*** Opening of EXCERPTED DATA ***

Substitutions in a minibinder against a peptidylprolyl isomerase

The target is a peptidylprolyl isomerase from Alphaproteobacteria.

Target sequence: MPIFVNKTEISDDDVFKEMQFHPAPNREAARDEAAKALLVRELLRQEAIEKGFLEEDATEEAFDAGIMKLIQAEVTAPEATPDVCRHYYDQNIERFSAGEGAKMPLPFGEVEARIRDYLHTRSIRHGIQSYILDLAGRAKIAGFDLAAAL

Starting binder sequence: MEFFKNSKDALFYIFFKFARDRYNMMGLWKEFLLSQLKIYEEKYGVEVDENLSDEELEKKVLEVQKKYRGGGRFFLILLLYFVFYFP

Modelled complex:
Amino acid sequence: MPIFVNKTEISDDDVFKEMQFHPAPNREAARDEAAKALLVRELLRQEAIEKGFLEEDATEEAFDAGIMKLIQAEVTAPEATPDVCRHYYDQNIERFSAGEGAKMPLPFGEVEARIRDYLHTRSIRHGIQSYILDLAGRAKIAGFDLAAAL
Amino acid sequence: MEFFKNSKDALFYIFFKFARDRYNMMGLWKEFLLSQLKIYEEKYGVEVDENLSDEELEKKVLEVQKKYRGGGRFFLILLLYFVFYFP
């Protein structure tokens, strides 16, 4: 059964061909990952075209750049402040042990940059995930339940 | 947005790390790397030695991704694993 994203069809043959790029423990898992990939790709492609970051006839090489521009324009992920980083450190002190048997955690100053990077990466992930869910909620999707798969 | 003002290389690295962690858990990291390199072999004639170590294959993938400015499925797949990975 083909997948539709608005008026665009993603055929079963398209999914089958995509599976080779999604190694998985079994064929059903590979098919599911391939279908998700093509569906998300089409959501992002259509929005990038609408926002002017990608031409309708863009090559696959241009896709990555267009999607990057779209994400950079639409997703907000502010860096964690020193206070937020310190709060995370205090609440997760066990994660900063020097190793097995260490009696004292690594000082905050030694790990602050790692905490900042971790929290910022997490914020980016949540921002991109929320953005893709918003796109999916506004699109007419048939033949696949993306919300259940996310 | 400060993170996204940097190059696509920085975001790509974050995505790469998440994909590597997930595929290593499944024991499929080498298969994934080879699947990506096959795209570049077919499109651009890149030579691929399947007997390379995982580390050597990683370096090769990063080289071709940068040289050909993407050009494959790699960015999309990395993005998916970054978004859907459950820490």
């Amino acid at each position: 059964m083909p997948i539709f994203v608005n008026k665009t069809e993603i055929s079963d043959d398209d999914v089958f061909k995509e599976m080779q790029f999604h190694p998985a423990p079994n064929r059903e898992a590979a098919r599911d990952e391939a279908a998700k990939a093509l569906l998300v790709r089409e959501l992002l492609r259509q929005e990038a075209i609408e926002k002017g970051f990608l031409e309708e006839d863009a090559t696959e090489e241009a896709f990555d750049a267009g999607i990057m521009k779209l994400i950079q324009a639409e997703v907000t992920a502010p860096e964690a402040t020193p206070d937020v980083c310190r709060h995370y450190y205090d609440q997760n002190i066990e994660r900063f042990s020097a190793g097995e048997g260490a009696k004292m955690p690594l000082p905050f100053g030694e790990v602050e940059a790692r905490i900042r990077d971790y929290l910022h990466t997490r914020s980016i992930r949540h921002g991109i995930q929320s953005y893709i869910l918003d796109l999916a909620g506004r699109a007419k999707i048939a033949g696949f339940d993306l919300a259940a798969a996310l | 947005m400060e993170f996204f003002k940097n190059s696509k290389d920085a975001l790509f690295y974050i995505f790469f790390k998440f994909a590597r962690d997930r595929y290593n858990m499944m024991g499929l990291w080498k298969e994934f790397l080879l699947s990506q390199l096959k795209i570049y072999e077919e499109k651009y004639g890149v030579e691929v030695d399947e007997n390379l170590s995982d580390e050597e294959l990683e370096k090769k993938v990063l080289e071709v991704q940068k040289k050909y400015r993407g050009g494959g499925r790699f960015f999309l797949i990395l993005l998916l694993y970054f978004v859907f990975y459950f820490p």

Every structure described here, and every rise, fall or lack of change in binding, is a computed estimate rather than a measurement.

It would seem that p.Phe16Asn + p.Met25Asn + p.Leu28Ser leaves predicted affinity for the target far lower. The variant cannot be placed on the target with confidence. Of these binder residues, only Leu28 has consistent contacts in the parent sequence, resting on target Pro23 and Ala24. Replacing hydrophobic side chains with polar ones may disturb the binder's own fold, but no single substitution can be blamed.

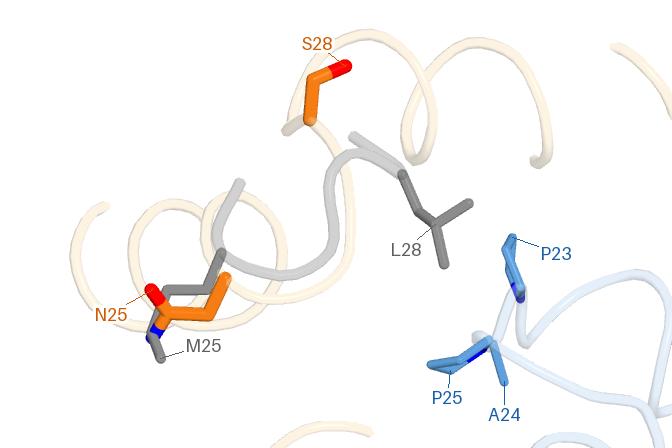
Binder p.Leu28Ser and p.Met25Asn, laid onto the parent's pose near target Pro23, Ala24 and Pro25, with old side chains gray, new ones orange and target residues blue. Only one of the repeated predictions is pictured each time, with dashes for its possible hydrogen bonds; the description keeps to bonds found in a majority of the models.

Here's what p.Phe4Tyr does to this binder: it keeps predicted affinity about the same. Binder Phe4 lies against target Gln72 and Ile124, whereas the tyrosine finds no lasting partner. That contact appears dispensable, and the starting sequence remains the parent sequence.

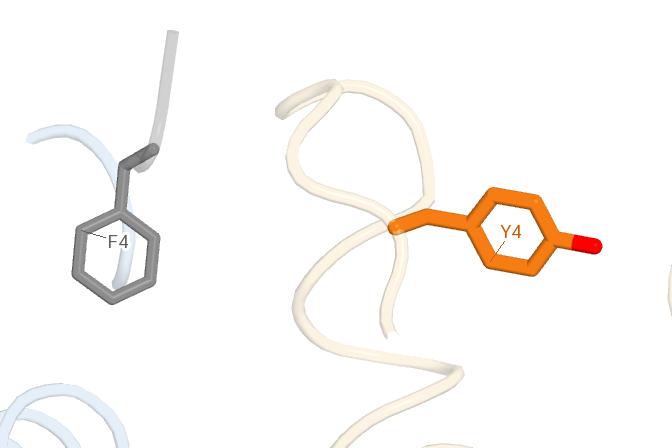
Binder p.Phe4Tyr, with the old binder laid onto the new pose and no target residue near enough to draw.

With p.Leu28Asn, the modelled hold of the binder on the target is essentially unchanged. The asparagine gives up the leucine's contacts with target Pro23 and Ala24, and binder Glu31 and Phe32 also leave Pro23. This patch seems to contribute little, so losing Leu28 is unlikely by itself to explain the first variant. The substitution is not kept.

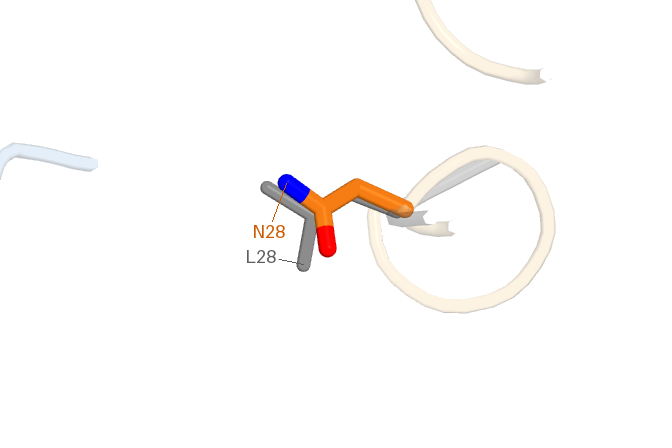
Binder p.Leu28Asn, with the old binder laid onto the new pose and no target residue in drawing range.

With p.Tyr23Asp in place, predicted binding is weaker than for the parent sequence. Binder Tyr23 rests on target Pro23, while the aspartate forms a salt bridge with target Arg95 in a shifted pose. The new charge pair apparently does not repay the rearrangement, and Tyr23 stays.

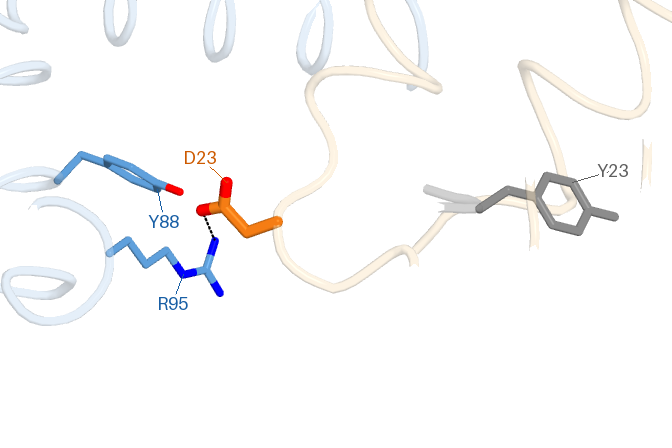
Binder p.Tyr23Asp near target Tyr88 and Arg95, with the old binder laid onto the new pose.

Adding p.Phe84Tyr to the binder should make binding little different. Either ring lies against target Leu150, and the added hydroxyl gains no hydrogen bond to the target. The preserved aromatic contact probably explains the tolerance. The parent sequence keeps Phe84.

*** Close of EXCERPTED DATA ***

WHAT YOU SHOULD DO:
Among the lines of the preceding data, which ones hold the word "side"? List them.

COMPLETED EXERCISE:
It would seem that p.Phe16Asn + p.Met25Asn + p.Leu28Ser leaves predicted affinity for the target far lower. The variant cannot be placed on the target with confidence. Of these binder residues, only Leu28 has consistent contacts in the parent sequence, resting on target Pro23 and Ala24. Replacing hydrophobic side chains with polar ones may disturb the binder's own fold, but no single substitution can be blamed.
Binder p.Leu28Ser and p.Met25Asn, laid onto the parent's pose near target Pro23, Ala24 and Pro25, with old side chains gray, new ones orange and target residues blue. Only one of the repeated predictions is pictured each time, with dashes for its possible hydrogen bonds; the description keeps to bonds found in a majority of the models.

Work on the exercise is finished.